The way she said it,the fire, had a weight to it that the words alone didn't carry.
"What was the fire?" Catriona asked.
Iona's hands slowed. She set the bundle down with the deliberateness of someone choosing their next words carefully.
"Ye live in the Dragon's keep and ye havenae heard?" A glance sideways, half measuring, half something she was deciding how to handle. "Nay one's told ye?"
"I've been tendin' the livin'," Catriona said. "History hasnae been me concern."
"Aye." Iona hummed. Low, noncommittal.
She turned back to her stall.
Catriona waited. She'd learned already that Iona's silences had different qualities. This one had the quality of someone who had decided something and was working out how little of it to say.
"It was years ago now," Iona said at last. Her voice was measured. Careful. "A bad night. The lower wing of the keep caught. The family. most of them, didnae make it out." She paused. "The ones that did didnae make it long after."
Catriona held very still. "The Laird's family."
"Aye."
"How many?"
Iona looked at her directly for the first time since the subject had shifted. The measuring expression was back, sharper now, running a calculation Catriona couldn't quite read.
"That's all I'll say on it," she said.
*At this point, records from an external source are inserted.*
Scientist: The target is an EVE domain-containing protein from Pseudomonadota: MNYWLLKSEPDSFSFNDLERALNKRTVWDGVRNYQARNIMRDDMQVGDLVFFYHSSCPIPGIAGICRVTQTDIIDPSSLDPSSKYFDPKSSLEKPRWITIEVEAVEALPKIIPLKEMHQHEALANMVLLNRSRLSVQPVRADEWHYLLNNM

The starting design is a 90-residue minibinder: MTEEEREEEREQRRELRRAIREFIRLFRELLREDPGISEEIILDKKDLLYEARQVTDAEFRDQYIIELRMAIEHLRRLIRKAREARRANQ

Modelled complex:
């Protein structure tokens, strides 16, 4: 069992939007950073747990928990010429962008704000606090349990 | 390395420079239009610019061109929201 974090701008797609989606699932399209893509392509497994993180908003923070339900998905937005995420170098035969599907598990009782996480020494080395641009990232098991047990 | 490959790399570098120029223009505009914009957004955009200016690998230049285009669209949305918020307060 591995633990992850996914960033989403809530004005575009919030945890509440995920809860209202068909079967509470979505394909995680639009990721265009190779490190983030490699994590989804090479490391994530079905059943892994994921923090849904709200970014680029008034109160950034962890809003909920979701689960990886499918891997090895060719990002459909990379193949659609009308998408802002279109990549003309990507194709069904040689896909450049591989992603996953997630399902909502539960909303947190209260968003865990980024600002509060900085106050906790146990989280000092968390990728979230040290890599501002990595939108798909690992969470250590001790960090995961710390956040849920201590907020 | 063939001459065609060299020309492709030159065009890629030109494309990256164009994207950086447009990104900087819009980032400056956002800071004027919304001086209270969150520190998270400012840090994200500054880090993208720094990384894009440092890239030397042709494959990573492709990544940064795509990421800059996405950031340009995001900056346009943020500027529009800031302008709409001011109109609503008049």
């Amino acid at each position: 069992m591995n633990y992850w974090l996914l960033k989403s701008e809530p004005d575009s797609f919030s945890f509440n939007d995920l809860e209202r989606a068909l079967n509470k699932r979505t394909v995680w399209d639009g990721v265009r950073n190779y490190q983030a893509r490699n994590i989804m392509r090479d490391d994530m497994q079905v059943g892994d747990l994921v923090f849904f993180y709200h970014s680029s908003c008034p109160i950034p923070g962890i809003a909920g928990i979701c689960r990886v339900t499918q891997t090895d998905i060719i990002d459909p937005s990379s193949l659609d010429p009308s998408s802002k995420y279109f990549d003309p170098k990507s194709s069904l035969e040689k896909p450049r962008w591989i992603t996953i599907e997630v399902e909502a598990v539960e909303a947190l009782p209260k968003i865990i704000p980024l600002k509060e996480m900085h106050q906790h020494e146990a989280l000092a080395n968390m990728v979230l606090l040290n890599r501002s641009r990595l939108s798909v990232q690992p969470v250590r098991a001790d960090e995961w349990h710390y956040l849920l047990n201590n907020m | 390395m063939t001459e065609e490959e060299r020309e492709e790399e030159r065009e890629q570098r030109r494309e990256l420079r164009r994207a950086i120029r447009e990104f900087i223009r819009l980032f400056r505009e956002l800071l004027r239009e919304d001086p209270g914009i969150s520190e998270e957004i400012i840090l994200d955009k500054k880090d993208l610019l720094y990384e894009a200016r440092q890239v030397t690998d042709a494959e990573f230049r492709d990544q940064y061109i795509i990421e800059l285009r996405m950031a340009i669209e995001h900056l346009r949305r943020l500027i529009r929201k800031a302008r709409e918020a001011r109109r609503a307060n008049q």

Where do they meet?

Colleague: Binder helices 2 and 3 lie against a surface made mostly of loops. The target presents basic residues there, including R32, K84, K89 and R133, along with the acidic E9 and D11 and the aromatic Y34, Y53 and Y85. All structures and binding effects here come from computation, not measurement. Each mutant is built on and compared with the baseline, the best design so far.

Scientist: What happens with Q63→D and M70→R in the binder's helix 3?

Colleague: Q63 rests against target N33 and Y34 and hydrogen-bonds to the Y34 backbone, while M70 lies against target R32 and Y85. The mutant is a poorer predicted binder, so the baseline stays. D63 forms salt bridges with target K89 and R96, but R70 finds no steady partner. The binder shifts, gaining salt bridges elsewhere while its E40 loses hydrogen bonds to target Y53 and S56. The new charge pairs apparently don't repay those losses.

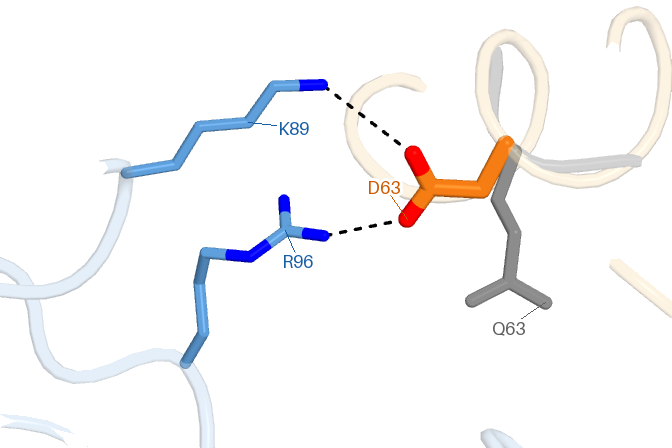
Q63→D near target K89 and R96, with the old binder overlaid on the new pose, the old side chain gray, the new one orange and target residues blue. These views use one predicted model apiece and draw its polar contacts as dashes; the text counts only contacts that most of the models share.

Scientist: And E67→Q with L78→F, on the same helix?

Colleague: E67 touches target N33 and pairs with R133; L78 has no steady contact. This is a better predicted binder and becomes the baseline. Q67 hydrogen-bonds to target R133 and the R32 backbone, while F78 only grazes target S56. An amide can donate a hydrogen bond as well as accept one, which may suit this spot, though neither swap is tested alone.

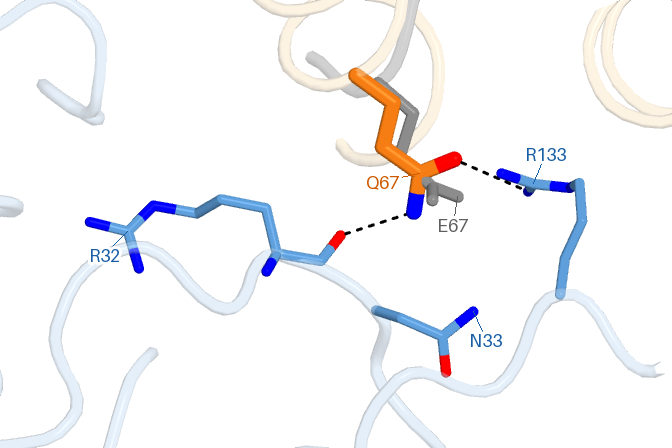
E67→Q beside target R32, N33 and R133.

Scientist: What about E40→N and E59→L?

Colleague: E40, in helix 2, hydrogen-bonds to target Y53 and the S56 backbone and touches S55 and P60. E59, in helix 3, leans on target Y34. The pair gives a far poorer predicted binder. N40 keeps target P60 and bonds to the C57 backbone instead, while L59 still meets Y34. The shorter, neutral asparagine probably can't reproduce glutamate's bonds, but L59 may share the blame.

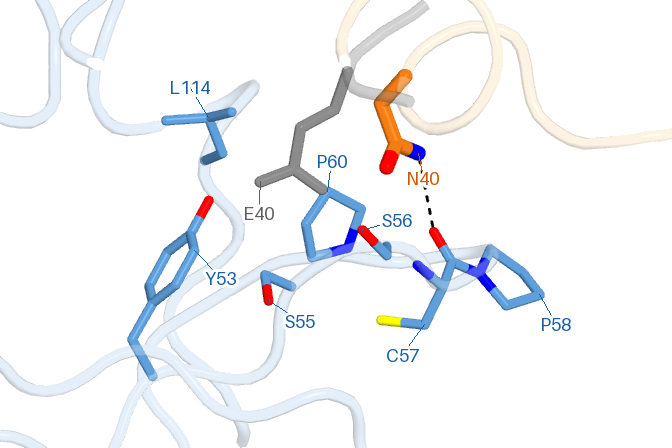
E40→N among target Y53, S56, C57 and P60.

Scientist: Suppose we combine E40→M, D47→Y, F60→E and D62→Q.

Quiet. Final. The door closing.
Catriona held her gaze for a moment. Then nodded once, accepting it.
"Thank ye," she said. "For the lungwort and for the rest."
"Aye." Iona turned back to her stall without ceremony.
Catriona gathered her basket and moved away.
The fire. The family.
Most of them didnae make it out. The ones that did didnae make it long after.
She turned it over as she walked. Not the bare facts, which were few enough, but the way Iona had delivered them.
The deliberate slowing before each sentence. The sharp look when Catriona pressed too close. The way Iona had already returned to her lavender before Catriona had taken a single step away or said anything more.
There was a story in this valley that people still handled carefully. And she slept under his roof every night without knowing it.
She filed it away. She'd come back to it.
"Lass." Iona spoke without looking up. Quieter now, the market noise making a small private space around them. "Folk forgive healin' easy enough around here. They've seen the boy improve and they're grateful for it, most of them."
She set down the bundle she was holding. "But they daenae trust what they cannae understand. And there are those who've already decided what ye are, and James breathin' better only confuses them." She looked at Catriona directly. "Be careful."
Fox, who had been sitting patiently at the edge of the stall, chose this moment to step forward and sit down squarely on top of Iona's neatly bundled lavender.
Iona looked at him.
Fox looked at Iona.
Iona exhaled. "Aye," she said, with the weariness of a woman adding one more thing to a list that was already long. "That includes him."